Eluwa: A Conversational LoRA for Facebook's OPT 2.7b Architecture

logo

Eluwa is a fine-tuned Low-Rank Adapter (LoRA) model for Facebook's OPT 2.7b. It is trained on the Stanford Alpaca dataset. The idea was that OPT 2.7 was too curt (and frankly, a bit of an asshole) for a model of its size, and that we could finetune it like Alpaca did to Llama.

This repository contains the Eluwa 2.7b 2 epoch model, which represents a significant improvements in question-answering ability compared to the default OPT 2.7b model. Below are the results of Vicuna-style testing: 80 questions in various categories, with the responses rated by GPT-4.

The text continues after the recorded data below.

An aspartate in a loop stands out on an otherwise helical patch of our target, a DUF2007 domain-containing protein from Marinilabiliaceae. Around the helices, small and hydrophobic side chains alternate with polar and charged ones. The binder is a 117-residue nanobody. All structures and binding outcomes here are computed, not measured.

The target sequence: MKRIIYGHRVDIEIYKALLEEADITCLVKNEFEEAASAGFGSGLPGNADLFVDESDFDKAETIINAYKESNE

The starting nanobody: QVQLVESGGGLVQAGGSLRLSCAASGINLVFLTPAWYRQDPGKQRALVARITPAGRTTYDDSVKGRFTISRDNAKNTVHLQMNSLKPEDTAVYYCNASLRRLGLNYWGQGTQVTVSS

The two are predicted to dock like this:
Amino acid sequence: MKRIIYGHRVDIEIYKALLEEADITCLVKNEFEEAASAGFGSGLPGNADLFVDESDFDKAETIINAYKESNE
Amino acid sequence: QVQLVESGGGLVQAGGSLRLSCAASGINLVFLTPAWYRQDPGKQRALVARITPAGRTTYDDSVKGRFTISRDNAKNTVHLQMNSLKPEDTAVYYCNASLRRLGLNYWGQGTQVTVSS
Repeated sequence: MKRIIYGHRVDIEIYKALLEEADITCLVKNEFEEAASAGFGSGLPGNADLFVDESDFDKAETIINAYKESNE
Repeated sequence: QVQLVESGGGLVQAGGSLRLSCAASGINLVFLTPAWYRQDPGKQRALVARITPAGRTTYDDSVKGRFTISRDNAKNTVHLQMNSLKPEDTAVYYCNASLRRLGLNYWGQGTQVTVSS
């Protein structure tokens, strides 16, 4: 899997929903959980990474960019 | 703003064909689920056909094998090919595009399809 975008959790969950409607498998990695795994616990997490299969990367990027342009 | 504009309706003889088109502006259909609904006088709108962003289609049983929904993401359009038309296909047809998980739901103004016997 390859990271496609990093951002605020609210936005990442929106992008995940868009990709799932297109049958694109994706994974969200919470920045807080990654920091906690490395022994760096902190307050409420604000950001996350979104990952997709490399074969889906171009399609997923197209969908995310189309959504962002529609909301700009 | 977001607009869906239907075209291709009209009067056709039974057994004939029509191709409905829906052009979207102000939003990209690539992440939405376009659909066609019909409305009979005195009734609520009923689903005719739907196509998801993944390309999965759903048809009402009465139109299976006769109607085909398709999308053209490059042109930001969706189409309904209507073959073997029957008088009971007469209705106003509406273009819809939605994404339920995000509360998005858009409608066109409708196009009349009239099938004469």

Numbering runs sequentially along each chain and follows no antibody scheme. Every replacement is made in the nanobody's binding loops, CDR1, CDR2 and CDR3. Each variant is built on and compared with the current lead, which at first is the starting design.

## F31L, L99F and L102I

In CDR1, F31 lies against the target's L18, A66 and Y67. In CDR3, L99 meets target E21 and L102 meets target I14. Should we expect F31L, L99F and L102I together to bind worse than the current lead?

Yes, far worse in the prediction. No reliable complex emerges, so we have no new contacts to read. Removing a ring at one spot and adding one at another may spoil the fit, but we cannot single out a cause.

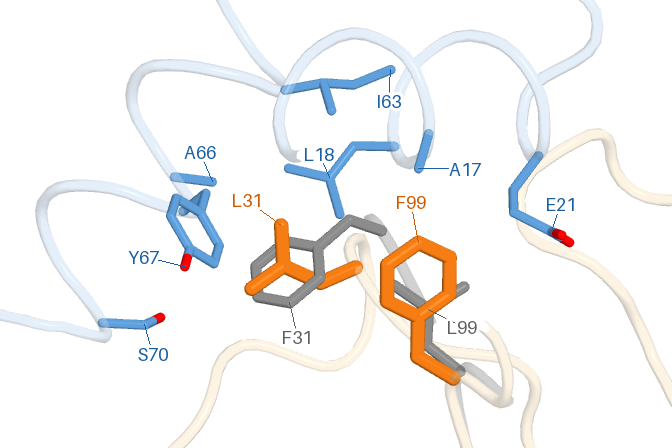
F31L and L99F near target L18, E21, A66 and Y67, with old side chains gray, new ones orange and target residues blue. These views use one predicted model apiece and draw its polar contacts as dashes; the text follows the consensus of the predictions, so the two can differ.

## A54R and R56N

Model OPT 2.7b base Eluwa 2.7b 1000 iter Eluwa 2.7b 2 epoch
Generic 22 44 57
Knowledge 35 60 72
Roleplay 29 38 58
Common sense 20 48 50
Fermi 4 28 23
Counterfactual 5 24 23
Coding 2 7 7
Math 0 3 3
Writing 8 19 19
Total 125 271 312

(A sheet of questions, answers and GPT's reviews are also included in this repo).

Because of its small size, Eluwa can be used as research into conversational models with older and slower hardware. To load it in a UI like oobabooga, download the model's .bin and .json files, put them in a folder inside the /loras folder, and load it with the OPT 2.7b model.